• WHAT YOU WILL DO: Where the records hold the string "short", show the whole line it sits on.

Records excerpted from a collection:
+++++

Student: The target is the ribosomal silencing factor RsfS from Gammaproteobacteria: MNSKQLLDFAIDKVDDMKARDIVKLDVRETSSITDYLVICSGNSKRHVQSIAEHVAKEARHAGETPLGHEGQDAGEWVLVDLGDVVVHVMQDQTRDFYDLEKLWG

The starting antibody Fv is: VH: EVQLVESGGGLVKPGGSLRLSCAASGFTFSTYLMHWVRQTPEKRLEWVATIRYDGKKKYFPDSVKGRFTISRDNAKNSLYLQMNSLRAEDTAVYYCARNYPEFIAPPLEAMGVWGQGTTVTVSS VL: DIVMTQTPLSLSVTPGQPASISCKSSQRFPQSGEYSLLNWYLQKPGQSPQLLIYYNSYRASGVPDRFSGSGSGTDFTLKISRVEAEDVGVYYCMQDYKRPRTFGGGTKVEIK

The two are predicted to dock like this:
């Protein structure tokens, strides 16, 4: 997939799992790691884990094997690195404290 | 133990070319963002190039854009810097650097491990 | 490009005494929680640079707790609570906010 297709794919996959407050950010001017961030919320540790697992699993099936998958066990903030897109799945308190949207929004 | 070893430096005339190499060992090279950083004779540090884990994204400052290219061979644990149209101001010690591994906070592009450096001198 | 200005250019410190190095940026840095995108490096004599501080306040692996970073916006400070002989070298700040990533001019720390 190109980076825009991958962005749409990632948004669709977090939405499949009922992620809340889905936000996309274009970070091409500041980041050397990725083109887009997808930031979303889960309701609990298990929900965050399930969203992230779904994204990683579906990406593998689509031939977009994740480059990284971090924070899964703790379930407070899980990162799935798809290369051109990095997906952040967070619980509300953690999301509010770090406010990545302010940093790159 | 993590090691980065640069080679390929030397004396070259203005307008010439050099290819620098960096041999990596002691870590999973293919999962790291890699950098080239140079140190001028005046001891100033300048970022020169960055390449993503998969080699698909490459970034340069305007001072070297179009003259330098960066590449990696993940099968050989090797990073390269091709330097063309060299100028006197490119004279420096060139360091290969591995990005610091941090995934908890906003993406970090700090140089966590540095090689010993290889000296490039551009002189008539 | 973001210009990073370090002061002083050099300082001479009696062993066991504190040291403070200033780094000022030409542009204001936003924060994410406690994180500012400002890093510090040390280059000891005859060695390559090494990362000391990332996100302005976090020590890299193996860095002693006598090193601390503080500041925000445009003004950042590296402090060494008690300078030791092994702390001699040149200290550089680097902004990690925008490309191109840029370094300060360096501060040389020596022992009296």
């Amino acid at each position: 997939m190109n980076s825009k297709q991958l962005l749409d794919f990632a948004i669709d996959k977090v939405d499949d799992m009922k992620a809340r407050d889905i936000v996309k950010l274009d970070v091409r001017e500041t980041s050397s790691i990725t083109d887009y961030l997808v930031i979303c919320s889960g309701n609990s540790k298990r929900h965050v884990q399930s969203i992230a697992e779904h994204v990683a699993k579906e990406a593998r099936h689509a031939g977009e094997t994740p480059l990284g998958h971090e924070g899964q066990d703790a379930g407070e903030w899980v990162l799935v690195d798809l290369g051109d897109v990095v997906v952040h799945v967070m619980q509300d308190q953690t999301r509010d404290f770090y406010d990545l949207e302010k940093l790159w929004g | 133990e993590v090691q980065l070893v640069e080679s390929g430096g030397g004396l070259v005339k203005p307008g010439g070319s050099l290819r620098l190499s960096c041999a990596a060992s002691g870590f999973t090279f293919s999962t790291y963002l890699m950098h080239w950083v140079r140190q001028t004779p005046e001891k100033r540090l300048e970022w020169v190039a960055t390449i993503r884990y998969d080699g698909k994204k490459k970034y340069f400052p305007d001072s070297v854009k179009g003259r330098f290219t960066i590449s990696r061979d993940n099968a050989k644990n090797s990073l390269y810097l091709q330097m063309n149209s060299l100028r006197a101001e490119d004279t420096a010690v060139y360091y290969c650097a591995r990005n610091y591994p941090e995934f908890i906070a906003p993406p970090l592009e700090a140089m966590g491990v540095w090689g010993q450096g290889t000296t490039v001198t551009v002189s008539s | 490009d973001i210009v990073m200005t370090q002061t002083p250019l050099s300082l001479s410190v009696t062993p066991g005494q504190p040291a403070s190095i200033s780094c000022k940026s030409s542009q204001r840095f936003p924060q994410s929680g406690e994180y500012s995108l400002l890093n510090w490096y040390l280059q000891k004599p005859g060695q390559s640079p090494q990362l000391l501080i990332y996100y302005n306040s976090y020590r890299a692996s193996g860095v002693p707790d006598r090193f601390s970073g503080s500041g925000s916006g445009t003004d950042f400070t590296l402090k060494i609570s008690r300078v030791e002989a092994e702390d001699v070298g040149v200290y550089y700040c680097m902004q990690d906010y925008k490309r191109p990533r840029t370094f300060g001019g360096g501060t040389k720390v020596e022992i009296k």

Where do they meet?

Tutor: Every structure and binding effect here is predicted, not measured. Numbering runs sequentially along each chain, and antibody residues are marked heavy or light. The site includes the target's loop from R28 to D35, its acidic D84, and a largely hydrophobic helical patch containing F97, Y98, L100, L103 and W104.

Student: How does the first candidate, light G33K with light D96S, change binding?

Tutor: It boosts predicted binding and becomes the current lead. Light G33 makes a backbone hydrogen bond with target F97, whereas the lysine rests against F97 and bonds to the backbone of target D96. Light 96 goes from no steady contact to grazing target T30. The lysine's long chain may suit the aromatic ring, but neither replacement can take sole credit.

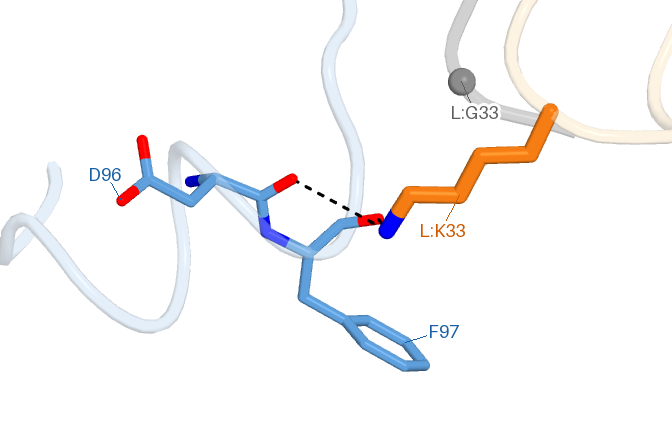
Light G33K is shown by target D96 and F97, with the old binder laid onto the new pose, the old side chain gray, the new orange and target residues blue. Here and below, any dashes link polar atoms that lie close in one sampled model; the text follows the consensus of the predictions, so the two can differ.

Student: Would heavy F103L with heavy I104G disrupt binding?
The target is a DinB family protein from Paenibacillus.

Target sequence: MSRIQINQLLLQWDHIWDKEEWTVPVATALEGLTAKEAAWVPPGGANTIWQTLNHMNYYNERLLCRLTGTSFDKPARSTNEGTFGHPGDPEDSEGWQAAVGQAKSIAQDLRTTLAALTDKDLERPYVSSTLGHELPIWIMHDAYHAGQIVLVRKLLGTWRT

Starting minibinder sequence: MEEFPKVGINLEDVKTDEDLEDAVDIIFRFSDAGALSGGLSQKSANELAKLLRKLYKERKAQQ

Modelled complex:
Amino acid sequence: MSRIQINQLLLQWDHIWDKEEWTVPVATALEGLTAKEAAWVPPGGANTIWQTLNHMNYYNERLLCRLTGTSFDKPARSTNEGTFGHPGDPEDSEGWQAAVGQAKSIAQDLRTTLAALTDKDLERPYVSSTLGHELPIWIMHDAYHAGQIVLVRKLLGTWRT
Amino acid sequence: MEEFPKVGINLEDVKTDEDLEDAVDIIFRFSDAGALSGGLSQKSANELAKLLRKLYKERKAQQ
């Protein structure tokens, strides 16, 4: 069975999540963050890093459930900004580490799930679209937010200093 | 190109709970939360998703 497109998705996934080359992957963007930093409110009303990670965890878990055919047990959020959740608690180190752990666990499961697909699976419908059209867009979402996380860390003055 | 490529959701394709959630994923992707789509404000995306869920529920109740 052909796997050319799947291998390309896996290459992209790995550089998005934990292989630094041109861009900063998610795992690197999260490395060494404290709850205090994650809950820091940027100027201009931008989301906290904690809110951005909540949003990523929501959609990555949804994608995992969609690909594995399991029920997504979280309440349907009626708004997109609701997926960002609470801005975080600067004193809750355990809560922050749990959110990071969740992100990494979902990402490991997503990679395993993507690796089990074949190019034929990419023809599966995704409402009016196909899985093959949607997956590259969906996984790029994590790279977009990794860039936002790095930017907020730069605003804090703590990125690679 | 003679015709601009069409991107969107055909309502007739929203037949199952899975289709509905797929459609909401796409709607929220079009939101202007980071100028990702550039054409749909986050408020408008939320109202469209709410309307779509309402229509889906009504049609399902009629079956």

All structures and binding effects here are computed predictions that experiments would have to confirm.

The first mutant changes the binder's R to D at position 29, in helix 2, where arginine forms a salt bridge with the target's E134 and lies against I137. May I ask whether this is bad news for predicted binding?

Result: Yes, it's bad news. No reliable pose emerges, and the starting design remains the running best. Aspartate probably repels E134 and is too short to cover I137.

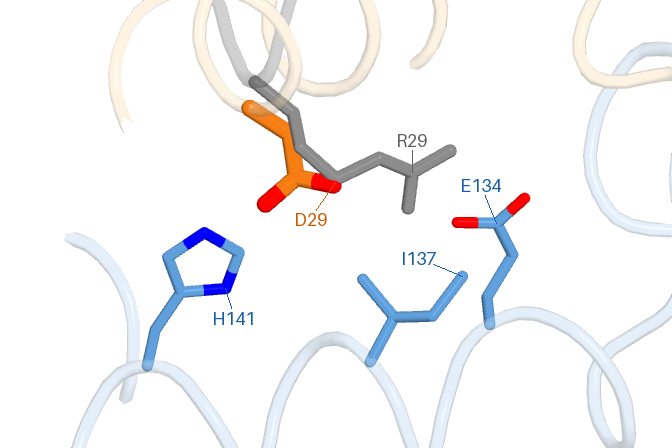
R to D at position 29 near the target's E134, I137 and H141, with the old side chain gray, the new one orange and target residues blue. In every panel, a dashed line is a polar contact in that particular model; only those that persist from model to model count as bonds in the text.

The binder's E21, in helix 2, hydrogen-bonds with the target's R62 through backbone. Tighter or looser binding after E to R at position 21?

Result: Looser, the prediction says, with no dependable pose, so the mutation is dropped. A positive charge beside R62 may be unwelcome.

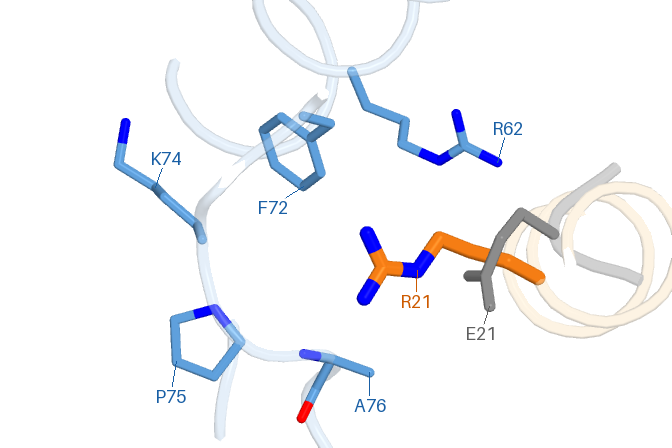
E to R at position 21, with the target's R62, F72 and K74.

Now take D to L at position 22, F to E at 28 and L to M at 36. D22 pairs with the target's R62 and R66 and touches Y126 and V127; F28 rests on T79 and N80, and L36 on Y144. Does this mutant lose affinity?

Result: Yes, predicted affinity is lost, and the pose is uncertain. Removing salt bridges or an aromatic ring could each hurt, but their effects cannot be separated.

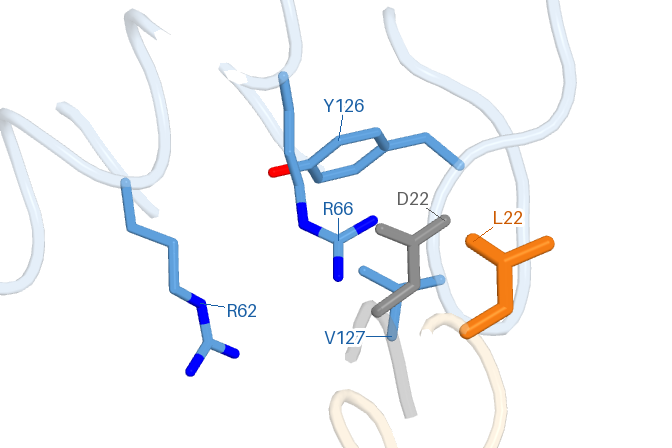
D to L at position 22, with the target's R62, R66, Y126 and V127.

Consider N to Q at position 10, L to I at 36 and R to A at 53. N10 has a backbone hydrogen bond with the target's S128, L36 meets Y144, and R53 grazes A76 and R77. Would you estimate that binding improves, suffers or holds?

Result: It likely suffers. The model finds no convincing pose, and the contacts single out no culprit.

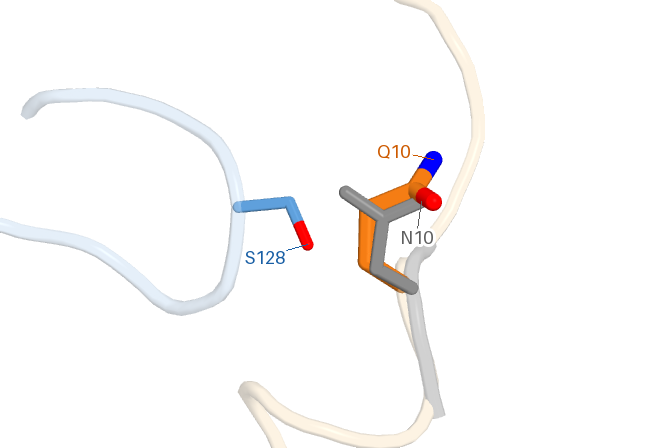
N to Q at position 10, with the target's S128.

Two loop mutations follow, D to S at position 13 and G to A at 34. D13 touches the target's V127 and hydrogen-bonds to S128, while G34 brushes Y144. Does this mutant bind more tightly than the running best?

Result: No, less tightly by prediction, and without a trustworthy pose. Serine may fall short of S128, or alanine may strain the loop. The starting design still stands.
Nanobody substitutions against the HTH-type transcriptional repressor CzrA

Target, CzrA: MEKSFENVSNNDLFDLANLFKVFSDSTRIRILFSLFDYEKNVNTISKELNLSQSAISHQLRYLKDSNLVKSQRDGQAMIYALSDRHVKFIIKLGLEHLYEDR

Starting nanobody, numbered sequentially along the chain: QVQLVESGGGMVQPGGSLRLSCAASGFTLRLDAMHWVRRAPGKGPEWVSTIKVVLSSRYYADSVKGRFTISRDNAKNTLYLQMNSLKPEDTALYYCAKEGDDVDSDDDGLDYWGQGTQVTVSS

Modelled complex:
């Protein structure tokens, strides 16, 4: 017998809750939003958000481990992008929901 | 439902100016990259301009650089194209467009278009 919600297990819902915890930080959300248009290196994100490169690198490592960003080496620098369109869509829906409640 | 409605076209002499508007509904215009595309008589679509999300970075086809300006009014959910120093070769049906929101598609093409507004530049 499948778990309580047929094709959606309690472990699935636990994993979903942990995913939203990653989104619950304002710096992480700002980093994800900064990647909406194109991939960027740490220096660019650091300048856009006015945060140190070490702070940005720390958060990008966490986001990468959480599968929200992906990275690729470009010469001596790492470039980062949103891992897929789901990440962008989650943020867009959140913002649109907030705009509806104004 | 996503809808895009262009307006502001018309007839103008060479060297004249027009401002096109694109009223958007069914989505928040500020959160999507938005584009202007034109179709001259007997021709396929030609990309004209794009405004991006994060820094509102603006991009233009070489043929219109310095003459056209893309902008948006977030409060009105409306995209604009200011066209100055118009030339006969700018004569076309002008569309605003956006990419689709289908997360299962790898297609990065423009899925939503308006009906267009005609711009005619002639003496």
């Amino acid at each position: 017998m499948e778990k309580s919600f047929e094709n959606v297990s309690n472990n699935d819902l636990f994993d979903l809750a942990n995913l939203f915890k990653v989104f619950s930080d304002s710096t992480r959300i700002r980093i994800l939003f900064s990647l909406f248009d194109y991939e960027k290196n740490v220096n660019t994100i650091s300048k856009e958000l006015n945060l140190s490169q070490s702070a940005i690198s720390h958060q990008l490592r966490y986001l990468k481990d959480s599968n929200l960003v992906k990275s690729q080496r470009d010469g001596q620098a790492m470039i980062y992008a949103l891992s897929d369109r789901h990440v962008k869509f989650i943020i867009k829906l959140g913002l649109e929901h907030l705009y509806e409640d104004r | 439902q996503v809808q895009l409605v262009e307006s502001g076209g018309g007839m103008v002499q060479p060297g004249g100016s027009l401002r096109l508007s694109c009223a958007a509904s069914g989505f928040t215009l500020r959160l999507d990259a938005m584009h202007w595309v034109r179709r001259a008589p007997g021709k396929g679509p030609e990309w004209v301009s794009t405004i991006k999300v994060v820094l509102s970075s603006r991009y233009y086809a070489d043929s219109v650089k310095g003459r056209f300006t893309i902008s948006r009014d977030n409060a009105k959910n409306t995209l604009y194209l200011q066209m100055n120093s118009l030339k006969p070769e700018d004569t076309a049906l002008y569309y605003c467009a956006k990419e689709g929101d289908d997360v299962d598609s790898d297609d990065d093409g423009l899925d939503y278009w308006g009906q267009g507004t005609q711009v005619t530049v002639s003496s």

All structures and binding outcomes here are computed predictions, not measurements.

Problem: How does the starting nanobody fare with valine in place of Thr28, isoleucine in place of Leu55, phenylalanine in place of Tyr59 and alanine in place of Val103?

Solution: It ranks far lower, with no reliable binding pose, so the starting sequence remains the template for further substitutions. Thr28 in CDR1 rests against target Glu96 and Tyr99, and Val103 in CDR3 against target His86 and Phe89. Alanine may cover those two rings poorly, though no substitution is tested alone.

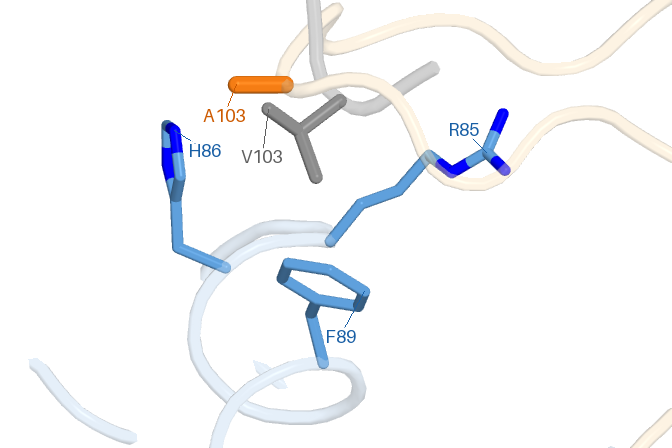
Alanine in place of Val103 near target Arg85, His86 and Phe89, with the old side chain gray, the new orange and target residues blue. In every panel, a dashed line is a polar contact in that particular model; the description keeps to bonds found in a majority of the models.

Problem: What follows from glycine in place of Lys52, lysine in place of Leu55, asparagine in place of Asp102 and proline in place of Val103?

+++++

• EXERCISE OUTPUT:
Result: Yes, it's bad news. No reliable pose emerges, and the starting design remains the running best. Aspartate probably repels E134 and is too short to cover I137.
Result: No, less tightly by prediction, and without a trustworthy pose. Serine may fall short of S128, or alanine may strain the loop. The starting design still stands.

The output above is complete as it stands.